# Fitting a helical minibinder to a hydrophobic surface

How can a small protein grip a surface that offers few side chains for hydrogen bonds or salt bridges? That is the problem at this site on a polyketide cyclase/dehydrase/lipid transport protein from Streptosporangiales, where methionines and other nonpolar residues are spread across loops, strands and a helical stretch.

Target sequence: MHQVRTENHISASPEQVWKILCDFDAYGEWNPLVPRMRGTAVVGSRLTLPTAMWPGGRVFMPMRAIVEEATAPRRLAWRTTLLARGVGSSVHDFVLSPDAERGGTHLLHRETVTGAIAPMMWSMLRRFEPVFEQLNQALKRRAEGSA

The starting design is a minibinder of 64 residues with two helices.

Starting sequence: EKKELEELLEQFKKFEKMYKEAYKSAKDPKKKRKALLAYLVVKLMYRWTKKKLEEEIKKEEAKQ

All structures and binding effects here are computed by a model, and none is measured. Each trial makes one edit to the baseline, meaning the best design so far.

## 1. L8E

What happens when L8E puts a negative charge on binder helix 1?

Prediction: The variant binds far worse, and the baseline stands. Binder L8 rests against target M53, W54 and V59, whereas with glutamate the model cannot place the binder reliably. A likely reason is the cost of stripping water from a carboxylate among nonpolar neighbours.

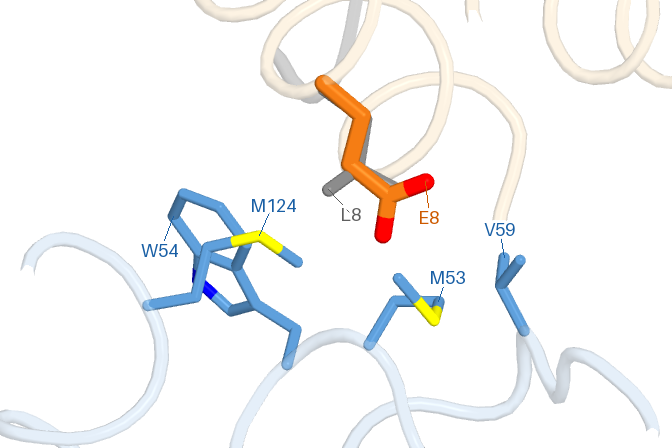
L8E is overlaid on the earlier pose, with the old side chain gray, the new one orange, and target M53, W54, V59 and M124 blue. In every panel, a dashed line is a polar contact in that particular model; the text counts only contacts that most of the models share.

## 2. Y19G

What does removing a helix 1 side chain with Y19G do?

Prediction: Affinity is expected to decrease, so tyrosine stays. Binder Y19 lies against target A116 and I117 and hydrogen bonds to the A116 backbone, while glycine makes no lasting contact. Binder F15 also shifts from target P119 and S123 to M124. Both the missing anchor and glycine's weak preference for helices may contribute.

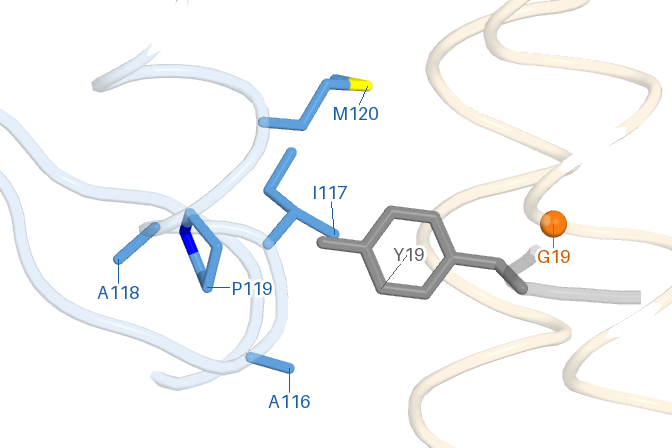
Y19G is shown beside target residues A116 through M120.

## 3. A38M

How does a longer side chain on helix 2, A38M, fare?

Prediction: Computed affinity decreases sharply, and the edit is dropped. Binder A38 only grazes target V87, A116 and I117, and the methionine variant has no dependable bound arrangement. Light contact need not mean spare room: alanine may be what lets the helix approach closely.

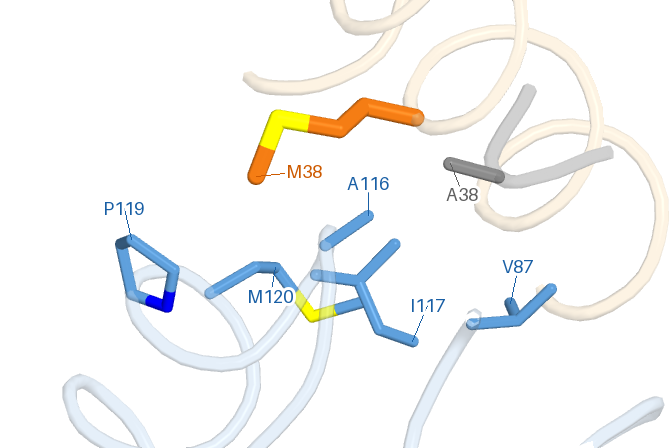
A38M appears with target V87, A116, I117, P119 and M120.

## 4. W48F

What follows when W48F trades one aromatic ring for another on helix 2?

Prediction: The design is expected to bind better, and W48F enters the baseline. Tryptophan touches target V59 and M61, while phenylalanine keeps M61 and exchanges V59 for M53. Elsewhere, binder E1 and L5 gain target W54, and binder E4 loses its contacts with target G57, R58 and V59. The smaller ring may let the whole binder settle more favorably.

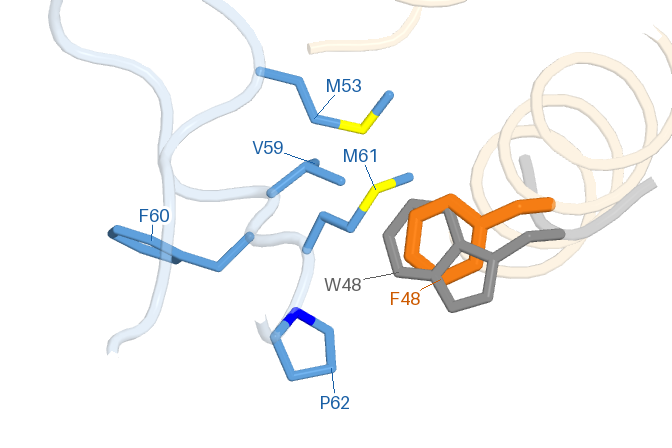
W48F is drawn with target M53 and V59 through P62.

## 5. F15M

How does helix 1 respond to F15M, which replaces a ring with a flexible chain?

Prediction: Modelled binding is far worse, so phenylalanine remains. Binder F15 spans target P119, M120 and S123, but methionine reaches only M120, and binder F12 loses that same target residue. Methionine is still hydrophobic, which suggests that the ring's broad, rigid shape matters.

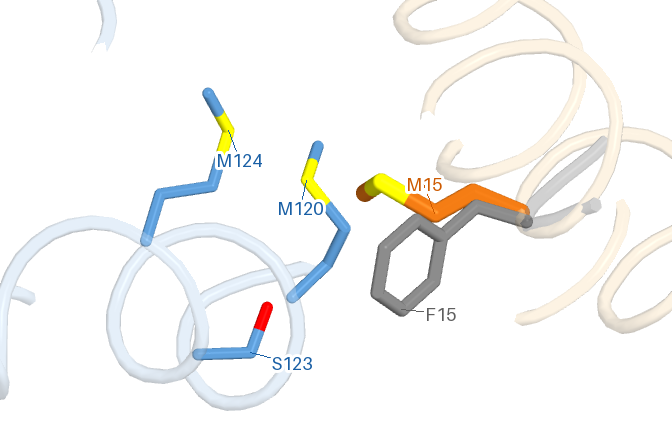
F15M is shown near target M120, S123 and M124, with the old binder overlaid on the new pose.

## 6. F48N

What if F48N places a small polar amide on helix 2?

What you will do – Look through the records for the string "phenylalanine". Copy every line that has it.

Problem solution –
Prediction: The design is expected to bind better, and W48F enters the baseline. Tryptophan touches target V59 and M61, while phenylalanine keeps M61 and exchanges V59 for M53. Elsewhere, binder E1 and L5 gain target W54, and binder E4 loses its contacts with target G57, R58 and V59. The smaller ring may let the whole binder settle more favorably.
Prediction: Modelled binding is far worse, so phenylalanine remains. Binder F15 spans target P119, M120 and S123, but methionine reaches only M120, and binder F12 loses that same target residue. Methionine is still hydrophobic, which suggests that the ring's broad, rigid shape matters.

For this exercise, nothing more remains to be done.